= VISC architecture =

Type of computing architecture

In computing, VISC architecture (after Virtual Instruction Set Computing) is a processor instruction set architecture and microarchitecture developed by Soft Machines, which uses the Virtual Software Layer (translation layer) to dispatch a single thread of instructions to the Global Front End which splits instructions into virtual hardware threadlets which are then dispatched to separate virtual cores. These virtual cores can then send them to the available resources on any of the physical cores. Multiple virtual cores can push threadlets into the reorder buffer of a single physical core, which can split partial instructions and data from multiple threadlets through the execution ports at the same time. Each virtual core keeps track of the position of the relative output. This form of multithreading (simultaneous multithreading) can increase single threaded performance by allowing a single thread to use all resources of the CPU.
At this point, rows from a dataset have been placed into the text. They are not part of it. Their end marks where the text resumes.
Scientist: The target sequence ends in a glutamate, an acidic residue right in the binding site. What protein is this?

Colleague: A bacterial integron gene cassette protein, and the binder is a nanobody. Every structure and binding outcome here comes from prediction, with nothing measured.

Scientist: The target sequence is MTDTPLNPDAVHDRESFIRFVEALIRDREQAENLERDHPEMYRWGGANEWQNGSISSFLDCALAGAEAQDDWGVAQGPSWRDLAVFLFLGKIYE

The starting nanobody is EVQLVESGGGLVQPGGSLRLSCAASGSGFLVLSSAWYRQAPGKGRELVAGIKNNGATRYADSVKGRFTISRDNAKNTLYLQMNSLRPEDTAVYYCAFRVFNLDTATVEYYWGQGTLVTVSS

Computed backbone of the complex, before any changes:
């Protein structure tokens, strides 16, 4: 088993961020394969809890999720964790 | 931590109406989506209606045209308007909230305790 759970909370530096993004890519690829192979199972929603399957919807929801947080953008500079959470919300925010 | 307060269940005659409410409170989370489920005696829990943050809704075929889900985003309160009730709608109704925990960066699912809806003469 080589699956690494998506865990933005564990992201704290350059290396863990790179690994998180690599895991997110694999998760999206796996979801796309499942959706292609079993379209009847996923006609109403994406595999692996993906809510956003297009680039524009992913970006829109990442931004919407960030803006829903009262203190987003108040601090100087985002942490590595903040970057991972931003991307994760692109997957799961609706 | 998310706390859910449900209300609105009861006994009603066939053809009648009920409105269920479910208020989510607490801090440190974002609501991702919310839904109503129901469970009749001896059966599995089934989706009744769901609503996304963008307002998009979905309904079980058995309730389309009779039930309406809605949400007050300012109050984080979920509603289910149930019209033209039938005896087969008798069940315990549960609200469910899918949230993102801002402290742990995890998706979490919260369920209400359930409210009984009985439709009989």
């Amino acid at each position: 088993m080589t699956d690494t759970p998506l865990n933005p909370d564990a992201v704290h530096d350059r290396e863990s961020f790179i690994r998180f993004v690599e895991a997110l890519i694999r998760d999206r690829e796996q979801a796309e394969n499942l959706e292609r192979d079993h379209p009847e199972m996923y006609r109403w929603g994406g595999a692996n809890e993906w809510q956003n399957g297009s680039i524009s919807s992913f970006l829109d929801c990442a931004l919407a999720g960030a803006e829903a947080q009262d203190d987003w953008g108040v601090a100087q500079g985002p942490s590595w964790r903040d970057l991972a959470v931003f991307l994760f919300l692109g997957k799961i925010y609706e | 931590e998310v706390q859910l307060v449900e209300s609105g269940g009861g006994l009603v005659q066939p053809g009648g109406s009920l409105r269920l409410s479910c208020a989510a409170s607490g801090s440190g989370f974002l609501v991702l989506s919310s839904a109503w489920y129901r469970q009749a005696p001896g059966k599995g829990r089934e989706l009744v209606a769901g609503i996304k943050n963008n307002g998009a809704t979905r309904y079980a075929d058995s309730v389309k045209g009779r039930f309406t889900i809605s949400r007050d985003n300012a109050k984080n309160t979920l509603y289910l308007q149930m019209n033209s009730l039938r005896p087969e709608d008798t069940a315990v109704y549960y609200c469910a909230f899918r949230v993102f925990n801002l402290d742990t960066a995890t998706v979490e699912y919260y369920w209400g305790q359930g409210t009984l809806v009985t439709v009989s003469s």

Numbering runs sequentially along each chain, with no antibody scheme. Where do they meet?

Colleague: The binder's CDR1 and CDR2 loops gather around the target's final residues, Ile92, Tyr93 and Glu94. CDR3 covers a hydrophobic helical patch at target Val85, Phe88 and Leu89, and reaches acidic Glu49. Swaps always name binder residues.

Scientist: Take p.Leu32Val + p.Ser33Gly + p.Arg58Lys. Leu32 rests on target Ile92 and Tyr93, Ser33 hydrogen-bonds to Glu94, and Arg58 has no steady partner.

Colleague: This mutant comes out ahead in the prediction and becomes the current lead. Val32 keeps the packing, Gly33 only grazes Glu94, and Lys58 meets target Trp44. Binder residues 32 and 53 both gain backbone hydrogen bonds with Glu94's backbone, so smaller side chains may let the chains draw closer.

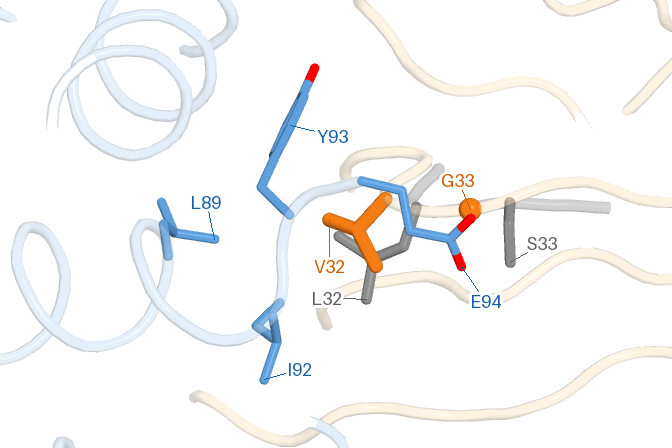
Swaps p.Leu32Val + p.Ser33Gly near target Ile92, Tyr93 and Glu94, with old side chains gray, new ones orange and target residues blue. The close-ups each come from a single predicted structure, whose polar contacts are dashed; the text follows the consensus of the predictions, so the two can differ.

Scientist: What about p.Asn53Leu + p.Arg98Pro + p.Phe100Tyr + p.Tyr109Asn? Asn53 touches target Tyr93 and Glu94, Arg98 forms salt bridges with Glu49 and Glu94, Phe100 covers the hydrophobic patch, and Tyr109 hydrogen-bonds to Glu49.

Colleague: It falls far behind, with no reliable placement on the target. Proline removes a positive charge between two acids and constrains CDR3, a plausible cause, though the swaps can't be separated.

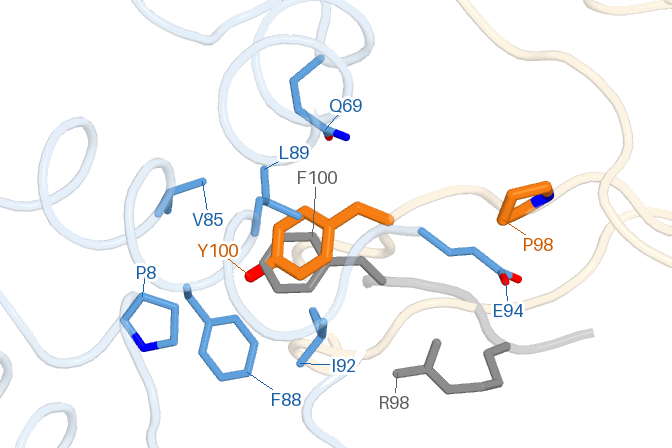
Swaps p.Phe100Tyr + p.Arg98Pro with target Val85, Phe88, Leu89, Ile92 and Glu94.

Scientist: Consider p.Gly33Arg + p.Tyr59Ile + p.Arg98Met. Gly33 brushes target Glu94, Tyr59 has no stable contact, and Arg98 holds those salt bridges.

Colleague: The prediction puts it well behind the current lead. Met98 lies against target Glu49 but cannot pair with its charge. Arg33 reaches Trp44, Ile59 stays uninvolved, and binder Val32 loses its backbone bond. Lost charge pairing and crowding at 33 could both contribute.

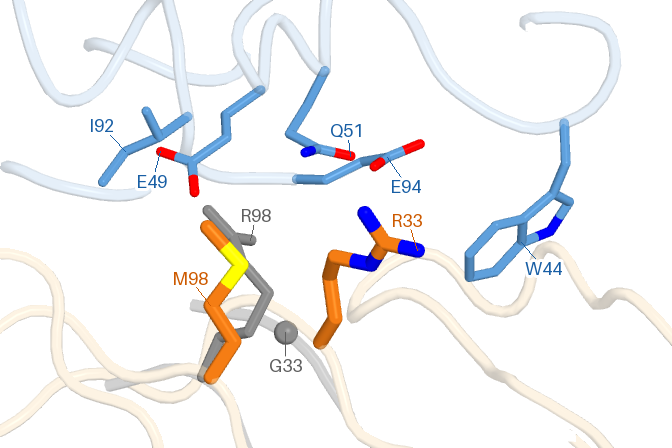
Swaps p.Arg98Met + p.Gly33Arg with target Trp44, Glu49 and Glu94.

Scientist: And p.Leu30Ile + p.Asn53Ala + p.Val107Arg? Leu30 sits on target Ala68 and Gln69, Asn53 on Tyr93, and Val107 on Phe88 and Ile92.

The allocation of resources is dynamic on a near-single cycle latency level (1–4 cycles depending on the change in allocation depending on individual application needs. Therefore, if two virtual cores are competing for resources, there are appropriate algorithms in place to determine what resources are to be allocated where.
Unlike the traditional processor designs, VISC doesn't use physical cores, instead the resources of the chip are made available as 'virtual cores' and 'virtual hardware threads' according to workload needs.